## What the task asks
Only those lines running from the start of the listing below through the line that holds "structure tokens, strides" are to be written out, exactly and in full.

## Available data
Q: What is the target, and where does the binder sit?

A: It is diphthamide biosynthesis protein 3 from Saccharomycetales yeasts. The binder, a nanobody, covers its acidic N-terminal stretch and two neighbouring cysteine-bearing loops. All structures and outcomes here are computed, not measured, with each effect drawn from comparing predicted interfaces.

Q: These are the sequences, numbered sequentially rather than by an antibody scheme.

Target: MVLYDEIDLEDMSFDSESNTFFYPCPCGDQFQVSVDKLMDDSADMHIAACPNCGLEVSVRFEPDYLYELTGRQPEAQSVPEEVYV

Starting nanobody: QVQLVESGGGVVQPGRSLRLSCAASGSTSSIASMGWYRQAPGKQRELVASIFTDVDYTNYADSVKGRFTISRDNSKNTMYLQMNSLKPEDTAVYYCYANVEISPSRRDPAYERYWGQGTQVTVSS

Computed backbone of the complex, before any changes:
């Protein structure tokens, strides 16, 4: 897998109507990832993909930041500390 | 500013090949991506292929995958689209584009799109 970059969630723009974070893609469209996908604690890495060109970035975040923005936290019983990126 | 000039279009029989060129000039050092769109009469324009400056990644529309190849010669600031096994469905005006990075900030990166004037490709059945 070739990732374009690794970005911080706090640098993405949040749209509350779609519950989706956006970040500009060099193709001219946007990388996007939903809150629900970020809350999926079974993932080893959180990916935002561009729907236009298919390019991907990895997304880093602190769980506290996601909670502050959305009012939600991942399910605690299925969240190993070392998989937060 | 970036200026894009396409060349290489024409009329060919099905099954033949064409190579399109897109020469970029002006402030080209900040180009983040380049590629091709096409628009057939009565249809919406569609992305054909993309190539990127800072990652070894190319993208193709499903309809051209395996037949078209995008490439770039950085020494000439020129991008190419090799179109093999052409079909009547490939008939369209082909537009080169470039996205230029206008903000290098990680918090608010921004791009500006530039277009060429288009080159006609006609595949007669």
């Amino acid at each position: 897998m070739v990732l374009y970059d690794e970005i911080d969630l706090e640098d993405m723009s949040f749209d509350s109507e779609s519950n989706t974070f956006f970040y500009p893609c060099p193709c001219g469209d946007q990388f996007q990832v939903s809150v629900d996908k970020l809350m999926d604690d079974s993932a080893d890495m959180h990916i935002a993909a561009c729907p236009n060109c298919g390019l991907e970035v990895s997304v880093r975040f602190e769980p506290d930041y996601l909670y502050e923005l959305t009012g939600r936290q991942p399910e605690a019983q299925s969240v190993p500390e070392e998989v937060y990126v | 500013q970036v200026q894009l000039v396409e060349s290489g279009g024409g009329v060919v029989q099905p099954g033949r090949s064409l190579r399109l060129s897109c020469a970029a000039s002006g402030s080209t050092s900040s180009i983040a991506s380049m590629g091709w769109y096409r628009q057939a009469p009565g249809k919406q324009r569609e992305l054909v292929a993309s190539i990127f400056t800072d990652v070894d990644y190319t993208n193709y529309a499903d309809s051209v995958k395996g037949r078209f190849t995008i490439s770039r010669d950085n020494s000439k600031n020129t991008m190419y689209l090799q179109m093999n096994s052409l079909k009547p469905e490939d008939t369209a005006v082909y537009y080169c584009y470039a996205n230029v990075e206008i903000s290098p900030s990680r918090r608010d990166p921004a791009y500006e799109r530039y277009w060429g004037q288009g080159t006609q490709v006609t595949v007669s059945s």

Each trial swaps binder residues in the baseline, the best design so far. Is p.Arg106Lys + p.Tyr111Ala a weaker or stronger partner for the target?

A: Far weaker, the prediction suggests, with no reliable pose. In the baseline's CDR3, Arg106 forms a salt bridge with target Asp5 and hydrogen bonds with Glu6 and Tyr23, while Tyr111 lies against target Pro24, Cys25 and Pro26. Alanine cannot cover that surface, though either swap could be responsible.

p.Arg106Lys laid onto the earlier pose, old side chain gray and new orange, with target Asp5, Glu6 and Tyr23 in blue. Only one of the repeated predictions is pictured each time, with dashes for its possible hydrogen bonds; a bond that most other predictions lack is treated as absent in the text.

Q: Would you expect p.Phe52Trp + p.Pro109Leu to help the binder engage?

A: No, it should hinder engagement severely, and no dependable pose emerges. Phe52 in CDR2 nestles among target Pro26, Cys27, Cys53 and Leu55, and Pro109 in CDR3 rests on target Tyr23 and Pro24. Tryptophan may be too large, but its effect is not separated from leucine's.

## Your response
Q: What is the target, and where does the binder sit?

A: It is diphthamide biosynthesis protein 3 from Saccharomycetales yeasts. The binder, a nanobody, covers its acidic N-terminal stretch and two neighbouring cysteine-bearing loops. All structures and outcomes here are computed, not measured, with each effect drawn from comparing predicted interfaces.

Q: These are the sequences, numbered sequentially rather than by an antibody scheme.

Target: MVLYDEIDLEDMSFDSESNTFFYPCPCGDQFQVSVDKLMDDSADMHIAACPNCGLEVSVRFEPDYLYELTGRQPEAQSVPEEVYV

Starting nanobody: QVQLVESGGGVVQPGRSLRLSCAASGSTSSIASMGWYRQAPGKQRELVASIFTDVDYTNYADSVKGRFTISRDNSKNTMYLQMNSLKPEDTAVYYCYANVEISPSRRDPAYERYWGQGTQVTVSS

Computed backbone of the complex, before any changes:
């Protein structure tokens, strides 16, 4: 897998109507990832993909930041500390 | 500013090949991506292929995958689209584009799109 970059969630723009974070893609469209996908604690890495060109970035975040923005936290019983990126 | 000039279009029989060129000039050092769109009469324009400056990644529309190849010669600031096994469905005006990075900030990166004037490709059945 070739990732374009690794970005911080706090640098993405949040749209509350779609519950989706956006970040500009060099193709001219946007990388996007939903809150629900970020809350999926079974993932080893959180990916935002561009729907236009298919390019991907990895997304880093602190769980506290996601909670502050959305009012939600991942399910605690299925969240190993070392998989937060 | 970036200026894009396409060349290489024409009329060919099905099954033949064409190579399109897109020469970029002006402030080209900040180009983040380049590629091709096409628009057939009565249809919406569609992305054909993309190539990127800072990652070894190319993208193709499903309809051209395996037949078209995008490439770039950085020494000439020129991008190419090799179109093999052409079909009547490939008939369209082909537009080169470039996205230029206008903000290098990680918090608010921004791009500006530039277009060429288009080159006609006609595949007669």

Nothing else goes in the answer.